21 junio, 2011

EL PRESO DE LOS LIBROS


Caminaba muy despacio por los pasillos de su biblioteca.
Repasaba, sin apenas girar la cabeza, los títulos inscritos en los lomos de sus miles de volúmenes.
Los miraba con cariño y desesperación.
Trataba de recordar, aunque fuese mínimamente, las historias contenidas en cada uno de ellos y su frágil memoria le devolvía, apenas y en el mejor de los casos, un rayo eléctrico de recuerdo, un fragmento traído por los pelos...

Entonces se desconcertaba.

Pensaba en el tiempo que había dedicado a la lectura de la práctica integridad de su biblioteca, su más valioso tesoro... y temblaba.

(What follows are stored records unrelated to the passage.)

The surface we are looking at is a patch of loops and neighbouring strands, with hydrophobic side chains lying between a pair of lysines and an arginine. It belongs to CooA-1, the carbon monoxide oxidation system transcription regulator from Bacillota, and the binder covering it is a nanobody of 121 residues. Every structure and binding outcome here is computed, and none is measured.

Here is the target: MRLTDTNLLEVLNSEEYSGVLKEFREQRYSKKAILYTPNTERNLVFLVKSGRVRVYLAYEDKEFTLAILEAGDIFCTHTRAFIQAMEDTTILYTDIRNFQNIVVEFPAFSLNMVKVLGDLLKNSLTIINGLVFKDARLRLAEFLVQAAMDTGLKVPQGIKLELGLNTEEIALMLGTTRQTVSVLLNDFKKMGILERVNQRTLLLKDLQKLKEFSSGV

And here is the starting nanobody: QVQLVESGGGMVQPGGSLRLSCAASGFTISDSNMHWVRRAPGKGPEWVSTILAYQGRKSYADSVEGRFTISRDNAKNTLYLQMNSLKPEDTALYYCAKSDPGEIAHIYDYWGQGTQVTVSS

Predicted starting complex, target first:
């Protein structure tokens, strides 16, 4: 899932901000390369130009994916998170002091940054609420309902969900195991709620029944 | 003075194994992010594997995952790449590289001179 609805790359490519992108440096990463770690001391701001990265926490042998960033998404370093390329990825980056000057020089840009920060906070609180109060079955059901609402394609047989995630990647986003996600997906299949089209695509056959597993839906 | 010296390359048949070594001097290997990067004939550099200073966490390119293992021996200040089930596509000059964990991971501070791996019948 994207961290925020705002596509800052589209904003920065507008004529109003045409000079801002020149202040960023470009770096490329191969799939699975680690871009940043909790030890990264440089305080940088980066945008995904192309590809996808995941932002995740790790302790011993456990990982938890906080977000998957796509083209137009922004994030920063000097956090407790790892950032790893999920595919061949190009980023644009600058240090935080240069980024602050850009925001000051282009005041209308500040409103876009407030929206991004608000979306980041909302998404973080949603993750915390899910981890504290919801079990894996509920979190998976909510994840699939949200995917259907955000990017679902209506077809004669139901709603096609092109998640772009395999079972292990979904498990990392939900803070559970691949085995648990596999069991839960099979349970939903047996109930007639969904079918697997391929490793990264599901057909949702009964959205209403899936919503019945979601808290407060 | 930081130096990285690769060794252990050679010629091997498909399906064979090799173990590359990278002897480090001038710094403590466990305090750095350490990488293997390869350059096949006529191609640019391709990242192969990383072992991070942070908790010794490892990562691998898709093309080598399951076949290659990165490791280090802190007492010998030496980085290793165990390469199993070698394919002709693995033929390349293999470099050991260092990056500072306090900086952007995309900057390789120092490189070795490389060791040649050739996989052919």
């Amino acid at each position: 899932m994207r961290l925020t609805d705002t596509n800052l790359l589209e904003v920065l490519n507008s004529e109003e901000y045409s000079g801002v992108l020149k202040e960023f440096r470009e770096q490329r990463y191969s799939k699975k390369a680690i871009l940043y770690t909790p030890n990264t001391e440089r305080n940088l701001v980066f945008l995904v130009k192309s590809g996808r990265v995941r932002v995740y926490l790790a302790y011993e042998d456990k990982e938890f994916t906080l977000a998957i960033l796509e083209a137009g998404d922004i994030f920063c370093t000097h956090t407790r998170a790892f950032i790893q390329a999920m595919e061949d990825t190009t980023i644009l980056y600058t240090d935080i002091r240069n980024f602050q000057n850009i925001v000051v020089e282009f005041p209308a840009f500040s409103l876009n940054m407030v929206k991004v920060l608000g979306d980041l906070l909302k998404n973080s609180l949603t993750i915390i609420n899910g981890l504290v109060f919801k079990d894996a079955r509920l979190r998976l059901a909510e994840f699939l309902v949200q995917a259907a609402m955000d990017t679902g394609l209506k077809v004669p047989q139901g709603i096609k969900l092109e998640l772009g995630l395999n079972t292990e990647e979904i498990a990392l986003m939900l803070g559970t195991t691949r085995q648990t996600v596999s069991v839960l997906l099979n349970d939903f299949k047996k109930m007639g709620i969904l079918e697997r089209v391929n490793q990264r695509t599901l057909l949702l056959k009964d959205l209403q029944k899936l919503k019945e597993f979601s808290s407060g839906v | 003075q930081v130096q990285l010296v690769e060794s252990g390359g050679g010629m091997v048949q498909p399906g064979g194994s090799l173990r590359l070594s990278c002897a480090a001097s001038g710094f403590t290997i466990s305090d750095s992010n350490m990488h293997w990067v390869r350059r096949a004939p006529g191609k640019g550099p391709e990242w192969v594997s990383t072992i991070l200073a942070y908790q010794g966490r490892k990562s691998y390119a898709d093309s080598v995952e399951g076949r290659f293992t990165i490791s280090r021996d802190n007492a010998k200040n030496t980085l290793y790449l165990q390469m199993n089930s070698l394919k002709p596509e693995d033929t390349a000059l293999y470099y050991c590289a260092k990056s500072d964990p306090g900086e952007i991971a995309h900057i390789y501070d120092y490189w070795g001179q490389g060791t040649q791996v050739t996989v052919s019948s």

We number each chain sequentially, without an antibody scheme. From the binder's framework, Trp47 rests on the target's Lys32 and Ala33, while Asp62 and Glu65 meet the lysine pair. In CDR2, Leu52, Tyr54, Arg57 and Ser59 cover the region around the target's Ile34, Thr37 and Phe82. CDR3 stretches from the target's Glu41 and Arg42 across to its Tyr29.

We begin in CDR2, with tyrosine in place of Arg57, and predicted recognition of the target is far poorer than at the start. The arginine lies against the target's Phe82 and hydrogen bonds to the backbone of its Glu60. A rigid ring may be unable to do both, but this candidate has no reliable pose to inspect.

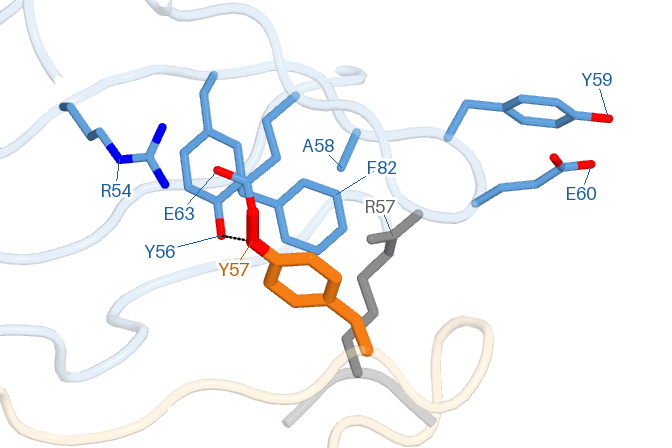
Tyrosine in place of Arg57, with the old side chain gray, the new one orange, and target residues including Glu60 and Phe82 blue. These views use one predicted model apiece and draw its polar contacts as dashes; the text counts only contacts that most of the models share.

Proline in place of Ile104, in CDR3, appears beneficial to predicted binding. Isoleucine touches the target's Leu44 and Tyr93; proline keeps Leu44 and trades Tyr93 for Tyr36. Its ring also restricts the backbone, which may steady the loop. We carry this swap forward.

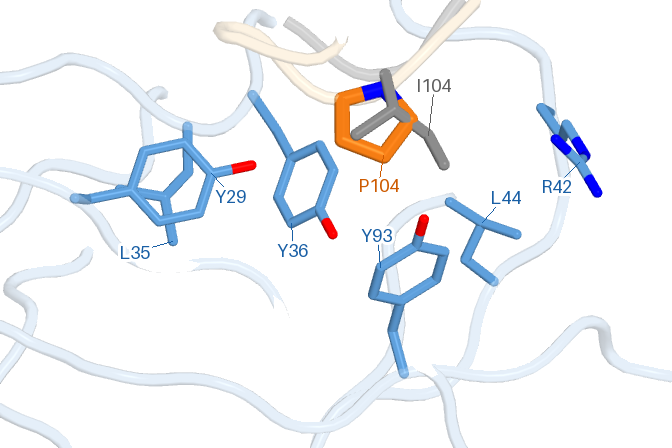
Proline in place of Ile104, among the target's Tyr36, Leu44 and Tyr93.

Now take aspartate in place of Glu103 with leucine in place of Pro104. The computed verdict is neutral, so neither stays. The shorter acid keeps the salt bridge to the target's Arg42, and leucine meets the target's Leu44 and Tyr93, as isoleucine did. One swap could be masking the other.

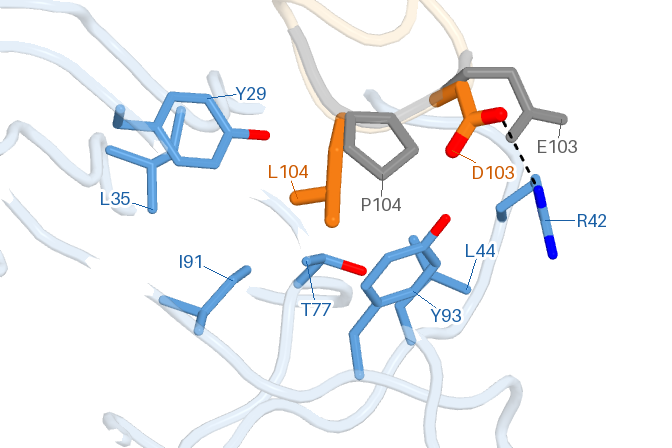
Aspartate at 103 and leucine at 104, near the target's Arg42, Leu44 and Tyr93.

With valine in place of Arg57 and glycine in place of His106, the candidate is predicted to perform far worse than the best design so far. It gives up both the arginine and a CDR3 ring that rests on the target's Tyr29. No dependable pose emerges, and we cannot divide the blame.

Pero, mientras paseaba entre las novelas, una brisa fresca afloraba en su mente y, con la fuerza del torrente de un río, le traía a su paso las historias más bellas, los pensamientos más elaborados, los pasajes aterradores e inspirados de los imprescindibles relatos que parecían olvidados.
Se sentía como el dueño de un inmenso mar de viñedos, pretendiendo traer a su paladar el aroma y el sabor de todos los caldos cosechados durante toda la vida.
Y sonreía.

Elegía un número al azar, contaba desde la balda más lejana a su posición, y extraía el volumen señalado por el Destino.
Lo abría por la mitad, leía tres párrafos y lo colocaba en su lugar.

Corría hacia su escritorio y definía un final imaginado para ese inicio
in media res, sin preocuparse de su coherencia o su rectitud.
Lo leía, rápidamente, y le prendía fuego... y volvía a caminar, meditabundo, por entre los pasillos de su cárcel de letras, espacios en blanco y grafías en negro.
Se sentía libre y prisionero... pero feliz y reposado.

Miraba el mundo a su alrededor y descubría, con parsimonia y quietud, que, incluso su muerte, ya había sido narrada en los libros.